Secara normatif, praktik tersebut juga dinilai melanggar Peraturan Presiden Nomor 115 Tahun 2025 tentang Program Makan Bergizi Gratis. Pasal 6 peraturan ini mewajibkan penjaminan dan pengawasan keamanan serta mutu pangan dalam pelaksanaan MBG. Sementara Pasal 54 menegaskan kewajiban pemantauan, pengawasan, dan evaluasi program guna menjamin akuntabilitas. Beroperasinya puluhan dapur tanpa SLHS dinilai mencerminkan lemahnya pengawasan di tingkat daerah.
Perwakilan Central Commando JOL Polewali Mandar, Erwin, menilai temuan tersebut bukan sekadar persoalan administratif, melainkan menyangkut aspek keselamatan publik.
“Sebanyak 48 dapur MBG di Polewali Mandar beroperasi tanpa SLHS. Ini bertentangan dengan Pasal 6 dan Pasal 54 Perpres 115 Tahun 2025 serta melanggar Pasal 86 UU Pangan dan Pasal 109 UU Kesehatan,” kata Erwin.
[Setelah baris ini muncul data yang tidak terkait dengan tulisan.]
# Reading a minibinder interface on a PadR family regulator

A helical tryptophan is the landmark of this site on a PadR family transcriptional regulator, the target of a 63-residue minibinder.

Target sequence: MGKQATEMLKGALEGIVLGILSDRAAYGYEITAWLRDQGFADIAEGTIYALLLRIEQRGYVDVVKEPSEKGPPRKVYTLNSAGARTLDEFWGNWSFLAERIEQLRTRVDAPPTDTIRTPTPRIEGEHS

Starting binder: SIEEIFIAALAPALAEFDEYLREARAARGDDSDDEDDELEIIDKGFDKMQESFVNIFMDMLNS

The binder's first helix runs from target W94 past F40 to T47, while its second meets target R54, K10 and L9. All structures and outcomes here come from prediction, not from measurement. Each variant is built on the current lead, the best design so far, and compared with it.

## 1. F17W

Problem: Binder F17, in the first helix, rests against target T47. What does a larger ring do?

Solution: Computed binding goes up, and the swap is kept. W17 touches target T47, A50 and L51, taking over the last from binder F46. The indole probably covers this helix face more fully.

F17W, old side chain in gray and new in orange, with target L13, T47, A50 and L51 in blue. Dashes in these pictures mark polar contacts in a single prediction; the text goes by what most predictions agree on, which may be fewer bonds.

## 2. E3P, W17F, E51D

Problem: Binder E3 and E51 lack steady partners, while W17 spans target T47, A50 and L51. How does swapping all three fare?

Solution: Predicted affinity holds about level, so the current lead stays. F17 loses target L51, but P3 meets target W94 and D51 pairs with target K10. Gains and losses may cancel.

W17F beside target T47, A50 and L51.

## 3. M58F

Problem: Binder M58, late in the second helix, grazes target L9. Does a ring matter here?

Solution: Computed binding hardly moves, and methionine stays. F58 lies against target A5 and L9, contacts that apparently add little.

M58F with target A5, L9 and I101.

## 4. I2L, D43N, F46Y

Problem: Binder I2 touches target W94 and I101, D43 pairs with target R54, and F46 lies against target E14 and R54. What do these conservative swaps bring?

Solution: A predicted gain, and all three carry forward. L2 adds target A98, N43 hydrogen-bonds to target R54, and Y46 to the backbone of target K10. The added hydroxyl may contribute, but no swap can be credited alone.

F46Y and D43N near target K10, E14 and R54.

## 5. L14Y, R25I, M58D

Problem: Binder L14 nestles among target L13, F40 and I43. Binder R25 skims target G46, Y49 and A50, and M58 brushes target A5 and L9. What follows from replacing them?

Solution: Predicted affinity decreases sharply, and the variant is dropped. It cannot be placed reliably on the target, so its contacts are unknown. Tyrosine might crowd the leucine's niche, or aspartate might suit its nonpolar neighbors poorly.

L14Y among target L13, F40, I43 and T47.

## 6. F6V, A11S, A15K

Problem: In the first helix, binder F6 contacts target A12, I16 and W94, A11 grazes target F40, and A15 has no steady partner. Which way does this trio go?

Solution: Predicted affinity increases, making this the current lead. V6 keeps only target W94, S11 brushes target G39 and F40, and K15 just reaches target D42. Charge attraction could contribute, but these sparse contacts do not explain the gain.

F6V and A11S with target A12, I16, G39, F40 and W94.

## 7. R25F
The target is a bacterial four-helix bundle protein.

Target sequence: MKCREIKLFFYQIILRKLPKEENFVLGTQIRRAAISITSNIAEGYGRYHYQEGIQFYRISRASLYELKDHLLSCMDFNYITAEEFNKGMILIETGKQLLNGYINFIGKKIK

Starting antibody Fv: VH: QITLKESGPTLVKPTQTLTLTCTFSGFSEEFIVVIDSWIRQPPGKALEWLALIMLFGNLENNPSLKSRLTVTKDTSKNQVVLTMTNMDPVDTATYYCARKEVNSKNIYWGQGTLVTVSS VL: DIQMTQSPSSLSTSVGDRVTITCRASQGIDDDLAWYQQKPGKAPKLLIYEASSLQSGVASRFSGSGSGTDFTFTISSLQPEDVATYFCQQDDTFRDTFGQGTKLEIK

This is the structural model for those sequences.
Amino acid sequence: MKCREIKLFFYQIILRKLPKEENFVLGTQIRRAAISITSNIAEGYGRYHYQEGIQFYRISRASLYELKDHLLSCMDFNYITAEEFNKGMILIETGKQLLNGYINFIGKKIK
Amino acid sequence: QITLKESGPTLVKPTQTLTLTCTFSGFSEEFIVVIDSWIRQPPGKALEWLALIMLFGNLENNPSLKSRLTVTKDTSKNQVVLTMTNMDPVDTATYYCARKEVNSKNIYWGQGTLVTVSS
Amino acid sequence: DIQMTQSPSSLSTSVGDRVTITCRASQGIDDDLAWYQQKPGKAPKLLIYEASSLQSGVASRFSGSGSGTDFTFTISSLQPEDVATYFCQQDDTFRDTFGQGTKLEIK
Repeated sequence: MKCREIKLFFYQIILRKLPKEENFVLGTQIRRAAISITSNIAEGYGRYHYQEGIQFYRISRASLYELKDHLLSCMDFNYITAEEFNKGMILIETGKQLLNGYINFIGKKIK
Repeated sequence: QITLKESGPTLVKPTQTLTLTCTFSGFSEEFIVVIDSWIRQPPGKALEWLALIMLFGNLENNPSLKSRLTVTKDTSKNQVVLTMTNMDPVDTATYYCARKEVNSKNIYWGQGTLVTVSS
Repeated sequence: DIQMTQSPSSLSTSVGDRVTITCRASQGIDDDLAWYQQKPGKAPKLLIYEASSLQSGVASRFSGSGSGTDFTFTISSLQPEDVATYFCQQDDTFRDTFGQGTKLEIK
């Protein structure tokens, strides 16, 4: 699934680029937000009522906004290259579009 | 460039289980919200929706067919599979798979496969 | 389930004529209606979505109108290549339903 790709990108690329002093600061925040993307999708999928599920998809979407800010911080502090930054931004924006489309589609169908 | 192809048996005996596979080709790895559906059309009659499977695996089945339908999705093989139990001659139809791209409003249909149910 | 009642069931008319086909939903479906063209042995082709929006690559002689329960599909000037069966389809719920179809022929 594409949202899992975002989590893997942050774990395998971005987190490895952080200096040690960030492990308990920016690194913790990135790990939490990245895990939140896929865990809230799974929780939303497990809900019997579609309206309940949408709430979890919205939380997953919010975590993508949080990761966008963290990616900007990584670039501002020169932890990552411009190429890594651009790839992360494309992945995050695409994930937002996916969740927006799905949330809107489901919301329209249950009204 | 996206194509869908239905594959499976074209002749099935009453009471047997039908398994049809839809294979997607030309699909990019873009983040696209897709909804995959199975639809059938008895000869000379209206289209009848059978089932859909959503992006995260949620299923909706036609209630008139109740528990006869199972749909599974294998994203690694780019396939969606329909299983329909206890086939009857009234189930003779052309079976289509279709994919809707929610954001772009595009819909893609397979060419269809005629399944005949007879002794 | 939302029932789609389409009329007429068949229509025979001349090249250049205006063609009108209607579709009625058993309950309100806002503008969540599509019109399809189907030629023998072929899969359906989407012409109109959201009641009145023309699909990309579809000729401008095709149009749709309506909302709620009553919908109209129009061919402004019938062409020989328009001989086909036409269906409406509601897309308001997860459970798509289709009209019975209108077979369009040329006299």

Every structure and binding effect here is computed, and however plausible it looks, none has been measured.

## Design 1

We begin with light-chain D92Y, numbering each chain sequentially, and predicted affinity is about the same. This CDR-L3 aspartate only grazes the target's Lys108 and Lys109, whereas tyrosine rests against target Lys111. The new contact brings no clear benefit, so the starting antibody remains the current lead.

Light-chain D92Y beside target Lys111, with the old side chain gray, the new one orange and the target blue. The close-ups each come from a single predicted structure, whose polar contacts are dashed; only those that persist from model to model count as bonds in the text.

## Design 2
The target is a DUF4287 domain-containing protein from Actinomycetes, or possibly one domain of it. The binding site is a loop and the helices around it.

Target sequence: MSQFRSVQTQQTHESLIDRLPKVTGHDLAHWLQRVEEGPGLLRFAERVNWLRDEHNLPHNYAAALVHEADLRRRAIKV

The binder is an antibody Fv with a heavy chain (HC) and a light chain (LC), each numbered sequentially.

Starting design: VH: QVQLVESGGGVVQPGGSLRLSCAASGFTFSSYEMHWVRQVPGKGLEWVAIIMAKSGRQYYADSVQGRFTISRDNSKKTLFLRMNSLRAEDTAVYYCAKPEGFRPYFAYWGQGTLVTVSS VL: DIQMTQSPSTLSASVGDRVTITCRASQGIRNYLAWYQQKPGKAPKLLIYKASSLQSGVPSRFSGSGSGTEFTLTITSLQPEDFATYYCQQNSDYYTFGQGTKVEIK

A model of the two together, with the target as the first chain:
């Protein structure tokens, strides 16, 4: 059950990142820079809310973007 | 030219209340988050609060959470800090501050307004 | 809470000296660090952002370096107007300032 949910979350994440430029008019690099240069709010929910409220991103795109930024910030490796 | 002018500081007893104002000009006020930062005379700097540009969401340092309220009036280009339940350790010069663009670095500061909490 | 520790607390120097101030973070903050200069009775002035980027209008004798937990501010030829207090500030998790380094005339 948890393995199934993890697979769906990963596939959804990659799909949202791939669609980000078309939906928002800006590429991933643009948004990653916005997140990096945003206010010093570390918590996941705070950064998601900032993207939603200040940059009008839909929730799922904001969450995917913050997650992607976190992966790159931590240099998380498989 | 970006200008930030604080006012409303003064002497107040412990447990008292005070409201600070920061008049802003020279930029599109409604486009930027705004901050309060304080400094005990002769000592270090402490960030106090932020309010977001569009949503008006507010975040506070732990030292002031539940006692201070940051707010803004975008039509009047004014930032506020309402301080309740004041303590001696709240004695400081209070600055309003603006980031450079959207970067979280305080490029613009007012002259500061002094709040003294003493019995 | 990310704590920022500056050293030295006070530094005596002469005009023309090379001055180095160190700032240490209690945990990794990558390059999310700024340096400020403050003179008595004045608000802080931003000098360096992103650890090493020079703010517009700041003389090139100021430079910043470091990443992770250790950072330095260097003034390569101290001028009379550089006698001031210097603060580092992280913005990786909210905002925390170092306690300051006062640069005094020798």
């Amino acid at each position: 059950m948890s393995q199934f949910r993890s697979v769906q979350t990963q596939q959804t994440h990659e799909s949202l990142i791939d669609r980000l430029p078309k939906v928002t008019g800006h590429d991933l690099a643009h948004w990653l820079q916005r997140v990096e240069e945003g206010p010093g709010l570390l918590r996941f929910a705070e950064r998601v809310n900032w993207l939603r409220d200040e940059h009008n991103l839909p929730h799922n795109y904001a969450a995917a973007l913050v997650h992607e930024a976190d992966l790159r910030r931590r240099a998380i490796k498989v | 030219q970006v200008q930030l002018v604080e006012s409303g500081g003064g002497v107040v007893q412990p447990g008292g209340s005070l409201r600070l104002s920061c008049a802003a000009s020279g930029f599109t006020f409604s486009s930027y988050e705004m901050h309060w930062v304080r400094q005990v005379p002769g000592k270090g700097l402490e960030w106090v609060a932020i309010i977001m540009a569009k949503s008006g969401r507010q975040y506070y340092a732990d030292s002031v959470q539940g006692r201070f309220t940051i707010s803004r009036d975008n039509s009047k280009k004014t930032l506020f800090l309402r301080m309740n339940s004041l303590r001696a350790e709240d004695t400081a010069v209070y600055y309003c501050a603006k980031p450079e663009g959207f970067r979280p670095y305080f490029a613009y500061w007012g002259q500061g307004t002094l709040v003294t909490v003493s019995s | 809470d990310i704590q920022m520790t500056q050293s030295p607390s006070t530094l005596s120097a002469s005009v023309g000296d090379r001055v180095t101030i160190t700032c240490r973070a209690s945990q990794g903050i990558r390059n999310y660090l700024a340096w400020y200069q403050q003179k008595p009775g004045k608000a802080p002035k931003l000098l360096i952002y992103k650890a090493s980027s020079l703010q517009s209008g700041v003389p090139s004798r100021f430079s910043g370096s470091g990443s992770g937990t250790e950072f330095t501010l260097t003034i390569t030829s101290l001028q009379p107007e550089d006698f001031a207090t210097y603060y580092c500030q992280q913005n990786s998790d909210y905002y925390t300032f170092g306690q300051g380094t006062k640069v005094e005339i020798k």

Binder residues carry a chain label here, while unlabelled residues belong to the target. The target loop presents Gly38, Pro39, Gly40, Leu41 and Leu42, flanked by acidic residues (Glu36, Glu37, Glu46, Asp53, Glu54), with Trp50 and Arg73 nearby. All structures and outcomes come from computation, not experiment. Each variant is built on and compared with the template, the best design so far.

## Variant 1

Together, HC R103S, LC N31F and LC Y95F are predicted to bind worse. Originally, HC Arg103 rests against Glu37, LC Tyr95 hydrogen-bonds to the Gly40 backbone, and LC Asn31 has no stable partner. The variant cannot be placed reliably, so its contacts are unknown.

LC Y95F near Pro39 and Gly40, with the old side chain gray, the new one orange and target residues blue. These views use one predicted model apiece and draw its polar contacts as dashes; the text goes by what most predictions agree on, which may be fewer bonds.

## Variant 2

Menurut dia, operasional dapur MBG tanpa SLHS berpotensi melanggar Undang-Undang Nomor 18 Tahun 2012 tentang Pangan, khususnya Pasal 86 yang mewajibkan setiap pelaku produksi pangan memenuhi standar keamanan dan mutu. Selain itu, ketentuan Pasal 109 Undang-Undang Nomor 36 Tahun 2009 tentang Kesehatan juga mengharuskan setiap tempat pengelolaan makanan memenuhi persyaratan kesehatan lingkungan.
Erwin menambahkan, persoalan pengelolaan limbah dapur MBG juga membuka potensi pelanggaran Undang-Undang Nomor 32 Tahun 2009 tentang Perlindungan dan Pengelolaan Lingkungan Hidup. Jika limbah cair dibuang tanpa IPAL yang layak, praktik tersebut dapat dikualifikasikan sebagai perbuatan melawan hukum dengan ancaman pidana sebagaimana diatur dalam Pasal 104 undang-undang tersebut.
Menindaklanjuti hasil RDP, DPRD Polewali Mandar menyepakati langkah sidak ke dapur-dapur MBG guna memastikan kepatuhan pelaksana program terhadap SOP dan ketentuan perundang-undangan yang berlaku. JOL Polewali Mandar menegaskan komitmennya untuk mengawal hasil kesepakatan tersebut hingga tuntas.
“Jika ditemukan pelanggaran yang berkelanjutan, penghentian sementara operasional dapur MBG yang tidak memenuhi standar merupakan langkah yang sah dan sejalan dengan petunjuk teknis program,” ujar Erwin.
Ia menegaskan, langkah tegas diperlukan agar Program Makan Bergizi Gratis tidak justru menjadi sumber risiko kesehatan dan lingkungan bagi masyarakat, khususnya bagi kelompok penerima manfaat.